The combination of low-cost forking (which makes new software generations very rich and diverse) and operational models that can easily select the fittest code in a given generation create a super-charged Deming cycle of sustainable innovation, quality, and value. But to make this cycle effective, the code itself must be susceptible to innovation. Black boxes of proprietary software define the point at which population-driven innovation stops. To fully realize the benefits of the population dynamics of open source innovation, the source code must be available at every level of the system.

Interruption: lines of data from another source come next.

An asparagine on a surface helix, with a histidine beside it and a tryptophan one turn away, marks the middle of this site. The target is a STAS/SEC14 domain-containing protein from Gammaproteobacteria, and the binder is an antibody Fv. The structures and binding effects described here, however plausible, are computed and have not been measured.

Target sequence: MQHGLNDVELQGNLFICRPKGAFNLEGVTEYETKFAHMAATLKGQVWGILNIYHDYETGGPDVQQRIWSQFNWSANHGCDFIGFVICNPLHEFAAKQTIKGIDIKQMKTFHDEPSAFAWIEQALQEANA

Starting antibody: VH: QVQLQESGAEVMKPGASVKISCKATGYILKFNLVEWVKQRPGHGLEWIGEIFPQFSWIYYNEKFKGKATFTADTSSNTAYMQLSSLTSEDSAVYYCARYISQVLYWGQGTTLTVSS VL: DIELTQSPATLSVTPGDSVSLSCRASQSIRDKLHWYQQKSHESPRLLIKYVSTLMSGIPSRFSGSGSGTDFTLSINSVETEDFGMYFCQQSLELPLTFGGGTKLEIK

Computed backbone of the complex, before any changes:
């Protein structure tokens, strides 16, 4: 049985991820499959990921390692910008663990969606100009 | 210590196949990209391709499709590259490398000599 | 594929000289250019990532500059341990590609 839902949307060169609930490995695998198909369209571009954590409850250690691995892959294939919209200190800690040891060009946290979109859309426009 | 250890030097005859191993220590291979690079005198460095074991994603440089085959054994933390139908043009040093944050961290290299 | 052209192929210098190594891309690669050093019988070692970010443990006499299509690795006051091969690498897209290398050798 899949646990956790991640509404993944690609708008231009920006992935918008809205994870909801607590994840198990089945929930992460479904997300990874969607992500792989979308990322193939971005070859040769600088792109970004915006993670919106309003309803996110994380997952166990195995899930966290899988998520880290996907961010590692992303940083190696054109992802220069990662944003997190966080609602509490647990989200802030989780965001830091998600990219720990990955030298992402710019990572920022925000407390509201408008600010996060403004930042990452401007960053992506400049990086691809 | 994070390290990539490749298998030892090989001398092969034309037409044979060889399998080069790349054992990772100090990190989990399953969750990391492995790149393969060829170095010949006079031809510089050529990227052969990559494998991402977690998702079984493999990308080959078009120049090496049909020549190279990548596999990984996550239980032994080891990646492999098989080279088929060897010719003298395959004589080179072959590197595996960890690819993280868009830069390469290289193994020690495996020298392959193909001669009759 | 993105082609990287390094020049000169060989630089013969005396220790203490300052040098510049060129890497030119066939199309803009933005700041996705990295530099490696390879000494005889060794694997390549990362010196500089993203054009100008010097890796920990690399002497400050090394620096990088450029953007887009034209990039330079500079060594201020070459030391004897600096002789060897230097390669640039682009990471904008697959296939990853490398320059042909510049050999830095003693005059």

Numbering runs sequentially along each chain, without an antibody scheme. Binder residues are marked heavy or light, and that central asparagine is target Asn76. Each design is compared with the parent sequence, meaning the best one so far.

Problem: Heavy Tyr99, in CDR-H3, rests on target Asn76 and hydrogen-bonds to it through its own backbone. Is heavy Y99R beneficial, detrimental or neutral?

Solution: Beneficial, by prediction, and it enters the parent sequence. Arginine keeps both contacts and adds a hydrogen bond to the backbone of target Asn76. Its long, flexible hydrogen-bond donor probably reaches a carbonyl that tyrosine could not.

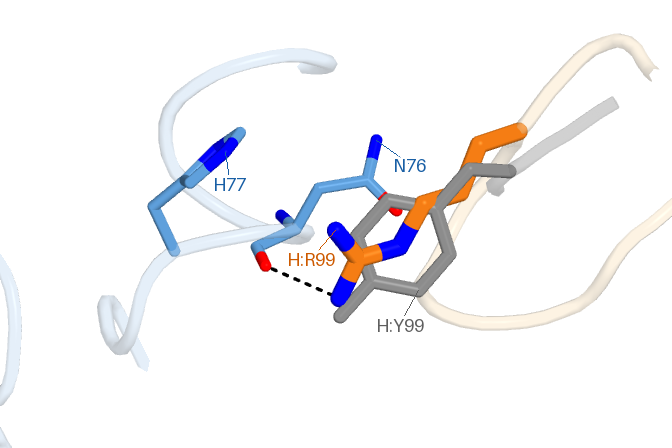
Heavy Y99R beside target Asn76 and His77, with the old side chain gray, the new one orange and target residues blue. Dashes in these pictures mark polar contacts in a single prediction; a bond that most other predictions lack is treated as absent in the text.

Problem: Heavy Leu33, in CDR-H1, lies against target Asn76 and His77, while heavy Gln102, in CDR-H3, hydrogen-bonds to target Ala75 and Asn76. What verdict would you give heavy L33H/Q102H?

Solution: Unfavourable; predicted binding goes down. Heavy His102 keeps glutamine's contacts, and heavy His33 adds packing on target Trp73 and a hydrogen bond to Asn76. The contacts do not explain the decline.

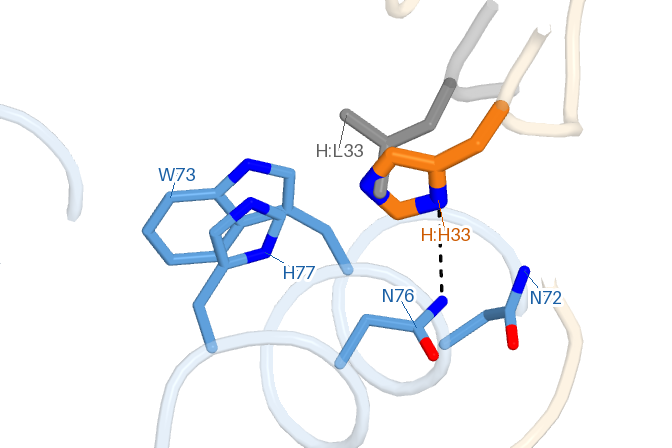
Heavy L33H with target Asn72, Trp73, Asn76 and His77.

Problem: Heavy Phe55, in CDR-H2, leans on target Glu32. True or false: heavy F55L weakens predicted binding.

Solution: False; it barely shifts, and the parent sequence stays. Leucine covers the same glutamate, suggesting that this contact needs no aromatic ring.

We cannot solve problems by using the same thinking we used when we created them. —Albert Einstein
To summarize this rather far-reaching thesis, the world of Enterprise IT has been suffering under the delusion that if we throw enough money at enough black boxes, one of them will surely solve the problems that we were originally tasked with solving. Even if true, the world changes at such a rate that solving a problem once relevant in the past is likely no longer relevant in the future, especially if that problem is merely a symptom of a deeper problem. Recent results in economic theory teach that price and output analysis tend to reveal symptoms, but rarely uncover real, sustainable solutions. But an economic understanding of governance, transactions, and mutual benefit can inform not only sustainable solutions, but can induce ongoing, sustainable innovation, thereby creating ever-increasing business or social value. Evolutionary Game Theory provides a framework for national-level and enterprise-level analysis of a shift from proprietary applications to cloud computing. Factors such a financial capital, knowledge capital, business value potential, and trust capital influence both the processes of natural selection across populations as well as the myopic decisions of agents within populations. Open source software enables vital mechanisms prohibited by proprietary software, fundamentally changing the evolutionary rate and quality of successive generations of (cloud) applications. There is perhaps no easier nor faster way to add more value to enterprise, national, or global accounts than to embrace open source cloud computing and evolve beyond the problems of proprietary applications and platforms. All it requires is that you do something—as a member of the open source community—no matter how insignificant it may seem.